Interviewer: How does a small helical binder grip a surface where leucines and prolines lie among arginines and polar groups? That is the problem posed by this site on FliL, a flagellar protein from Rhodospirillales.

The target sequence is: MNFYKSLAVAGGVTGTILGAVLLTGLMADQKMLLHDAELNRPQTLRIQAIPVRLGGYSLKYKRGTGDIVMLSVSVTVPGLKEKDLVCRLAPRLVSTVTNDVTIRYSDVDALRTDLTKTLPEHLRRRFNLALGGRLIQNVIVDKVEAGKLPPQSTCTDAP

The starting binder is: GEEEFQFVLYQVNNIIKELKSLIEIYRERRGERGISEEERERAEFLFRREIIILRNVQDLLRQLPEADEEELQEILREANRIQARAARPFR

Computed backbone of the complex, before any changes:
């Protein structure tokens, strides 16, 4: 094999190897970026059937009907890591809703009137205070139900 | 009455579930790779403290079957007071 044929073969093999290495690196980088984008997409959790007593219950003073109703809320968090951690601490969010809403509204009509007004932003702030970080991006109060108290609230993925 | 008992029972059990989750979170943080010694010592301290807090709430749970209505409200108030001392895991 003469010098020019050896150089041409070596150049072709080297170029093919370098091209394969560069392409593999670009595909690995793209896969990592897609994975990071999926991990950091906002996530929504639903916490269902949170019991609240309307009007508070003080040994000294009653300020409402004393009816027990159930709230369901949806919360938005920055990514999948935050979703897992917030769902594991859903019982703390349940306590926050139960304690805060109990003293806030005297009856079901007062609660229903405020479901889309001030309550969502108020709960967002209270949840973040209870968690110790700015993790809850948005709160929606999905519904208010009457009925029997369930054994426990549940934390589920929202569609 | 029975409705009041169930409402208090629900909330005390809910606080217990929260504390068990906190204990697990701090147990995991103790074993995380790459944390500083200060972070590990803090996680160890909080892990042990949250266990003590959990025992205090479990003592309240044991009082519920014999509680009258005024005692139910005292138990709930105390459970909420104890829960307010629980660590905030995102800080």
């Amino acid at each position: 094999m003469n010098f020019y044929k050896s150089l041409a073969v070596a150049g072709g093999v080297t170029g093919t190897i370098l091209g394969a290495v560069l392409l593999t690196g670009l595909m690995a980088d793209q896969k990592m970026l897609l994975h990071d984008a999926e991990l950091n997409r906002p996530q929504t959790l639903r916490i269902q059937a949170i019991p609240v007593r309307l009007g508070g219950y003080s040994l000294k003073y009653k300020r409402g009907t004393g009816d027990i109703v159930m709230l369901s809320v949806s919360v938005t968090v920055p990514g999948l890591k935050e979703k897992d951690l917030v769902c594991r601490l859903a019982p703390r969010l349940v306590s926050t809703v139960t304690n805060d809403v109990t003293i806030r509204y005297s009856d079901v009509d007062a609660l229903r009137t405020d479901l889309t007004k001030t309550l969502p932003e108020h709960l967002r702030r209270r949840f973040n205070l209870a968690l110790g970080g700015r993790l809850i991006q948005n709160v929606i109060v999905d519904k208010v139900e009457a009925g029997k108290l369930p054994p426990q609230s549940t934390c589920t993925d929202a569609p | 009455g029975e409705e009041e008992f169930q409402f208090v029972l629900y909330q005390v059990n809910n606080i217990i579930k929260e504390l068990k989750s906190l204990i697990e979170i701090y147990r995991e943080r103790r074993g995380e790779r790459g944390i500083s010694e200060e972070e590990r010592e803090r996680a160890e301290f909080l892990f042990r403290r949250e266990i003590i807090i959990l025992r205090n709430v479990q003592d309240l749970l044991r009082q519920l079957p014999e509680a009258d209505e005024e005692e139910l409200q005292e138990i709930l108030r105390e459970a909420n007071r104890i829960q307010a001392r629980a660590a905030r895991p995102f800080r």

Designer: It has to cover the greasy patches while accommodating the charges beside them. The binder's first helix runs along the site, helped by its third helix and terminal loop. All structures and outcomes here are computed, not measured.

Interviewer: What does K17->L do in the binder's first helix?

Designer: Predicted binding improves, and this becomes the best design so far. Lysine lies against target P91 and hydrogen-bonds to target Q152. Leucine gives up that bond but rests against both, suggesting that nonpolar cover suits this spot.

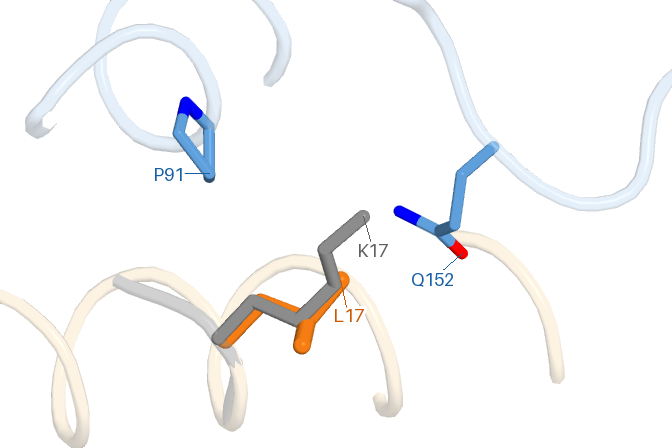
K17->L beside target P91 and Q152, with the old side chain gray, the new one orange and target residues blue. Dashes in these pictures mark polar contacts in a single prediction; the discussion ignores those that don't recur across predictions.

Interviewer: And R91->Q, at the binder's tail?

▸ **EXERCISE REQUIREMENTS**: Print the listing verbatim; no pictures.

▸ **RESPONSE AREA**:
Interviewer: How does a small helical binder grip a surface where leucines and prolines lie among arginines and polar groups? That is the problem posed by this site on FliL, a flagellar protein from Rhodospirillales.

The target sequence is: MNFYKSLAVAGGVTGTILGAVLLTGLMADQKMLLHDAELNRPQTLRIQAIPVRLGGYSLKYKRGTGDIVMLSVSVTVPGLKEKDLVCRLAPRLVSTVTNDVTIRYSDVDALRTDLTKTLPEHLRRRFNLALGGRLIQNVIVDKVEAGKLPPQSTCTDAP

The starting binder is: GEEEFQFVLYQVNNIIKELKSLIEIYRERRGERGISEEERERAEFLFRREIIILRNVQDLLRQLPEADEEELQEILREANRIQARAARPFR

Computed backbone of the complex, before any changes:
């Protein structure tokens, strides 16, 4: 094999190897970026059937009907890591809703009137205070139900 | 009455579930790779403290079957007071 044929073969093999290495690196980088984008997409959790007593219950003073109703809320968090951690601490969010809403509204009509007004932003702030970080991006109060108290609230993925 | 008992029972059990989750979170943080010694010592301290807090709430749970209505409200108030001392895991 003469010098020019050896150089041409070596150049072709080297170029093919370098091209394969560069392409593999670009595909690995793209896969990592897609994975990071999926991990950091906002996530929504639903916490269902949170019991609240309307009007508070003080040994000294009653300020409402004393009816027990159930709230369901949806919360938005920055990514999948935050979703897992917030769902594991859903019982703390349940306590926050139960304690805060109990003293806030005297009856079901007062609660229903405020479901889309001030309550969502108020709960967002209270949840973040209870968690110790700015993790809850948005709160929606999905519904208010009457009925029997369930054994426990549940934390589920929202569609 | 029975409705009041169930409402208090629900909330005390809910606080217990929260504390068990906190204990697990701090147990995991103790074993995380790459944390500083200060972070590990803090996680160890909080892990042990949250266990003590959990025992205090479990003592309240044991009082519920014999509680009258005024005692139910005292138990709930105390459970909420104890829960307010629980660590905030995102800080």
């Amino acid at each position: 094999m003469n010098f020019y044929k050896s150089l041409a073969v070596a150049g072709g093999v080297t170029g093919t190897i370098l091209g394969a290495v560069l392409l593999t690196g670009l595909m690995a980088d793209q896969k990592m970026l897609l994975h990071d984008a999926e991990l950091n997409r906002p996530q929504t959790l639903r916490i269902q059937a949170i019991p609240v007593r309307l009007g508070g219950y003080s040994l000294k003073y009653k300020r409402g009907t004393g009816d027990i109703v159930m709230l369901s809320v949806s919360v938005t968090v920055p990514g999948l890591k935050e979703k897992d951690l917030v769902c594991r601490l859903a019982p703390r969010l349940v306590s926050t809703v139960t304690n805060d809403v109990t003293i806030r509204y005297s009856d079901v009509d007062a609660l229903r009137t405020d479901l889309t007004k001030t309550l969502p932003e108020h709960l967002r702030r209270r949840f973040n205070l209870a968690l110790g970080g700015r993790l809850i991006q948005n709160v929606i109060v999905d519904k208010v139900e009457a009925g029997k108290l369930p054994p426990q609230s549940t934390c589920t993925d929202a569609p | 009455g029975e409705e009041e008992f169930q409402f208090v029972l629900y909330q005390v059990n809910n606080i217990i579930k929260e504390l068990k989750s906190l204990i697990e979170i701090y147990r995991e943080r103790r074993g995380e790779r790459g944390i500083s010694e200060e972070e590990r010592e803090r996680a160890e301290f909080l892990f042990r403290r949250e266990i003590i807090i959990l025992r205090n709430v479990q003592d309240l749970l044991r009082q519920l079957p014999e509680a009258d209505e005024e005692e139910l409200q005292e138990i709930l108030r105390e459970a909420n007071r104890i829960q307010a001392r629980a660590a905030r895991p995102f800080r």

Designer: It has to cover the greasy patches while accommodating the charges beside them. The binder's first helix runs along the site, helped by its third helix and terminal loop. All structures and outcomes here are computed, not measured.

Interviewer: What does K17->L do in the binder's first helix?

Designer: Predicted binding improves, and this becomes the best design so far. Lysine lies against target P91 and hydrogen-bonds to target Q152. Leucine gives up that bond but rests against both, suggesting that nonpolar cover suits this spot.

K17->L beside target P91 and Q152, with the old side chain gray, the new one orange and target residues blue. Dashes in these pictures mark polar contacts in a single prediction; the discussion ignores those that don't recur across predictions.

Interviewer: And R91->Q, at the binder's tail?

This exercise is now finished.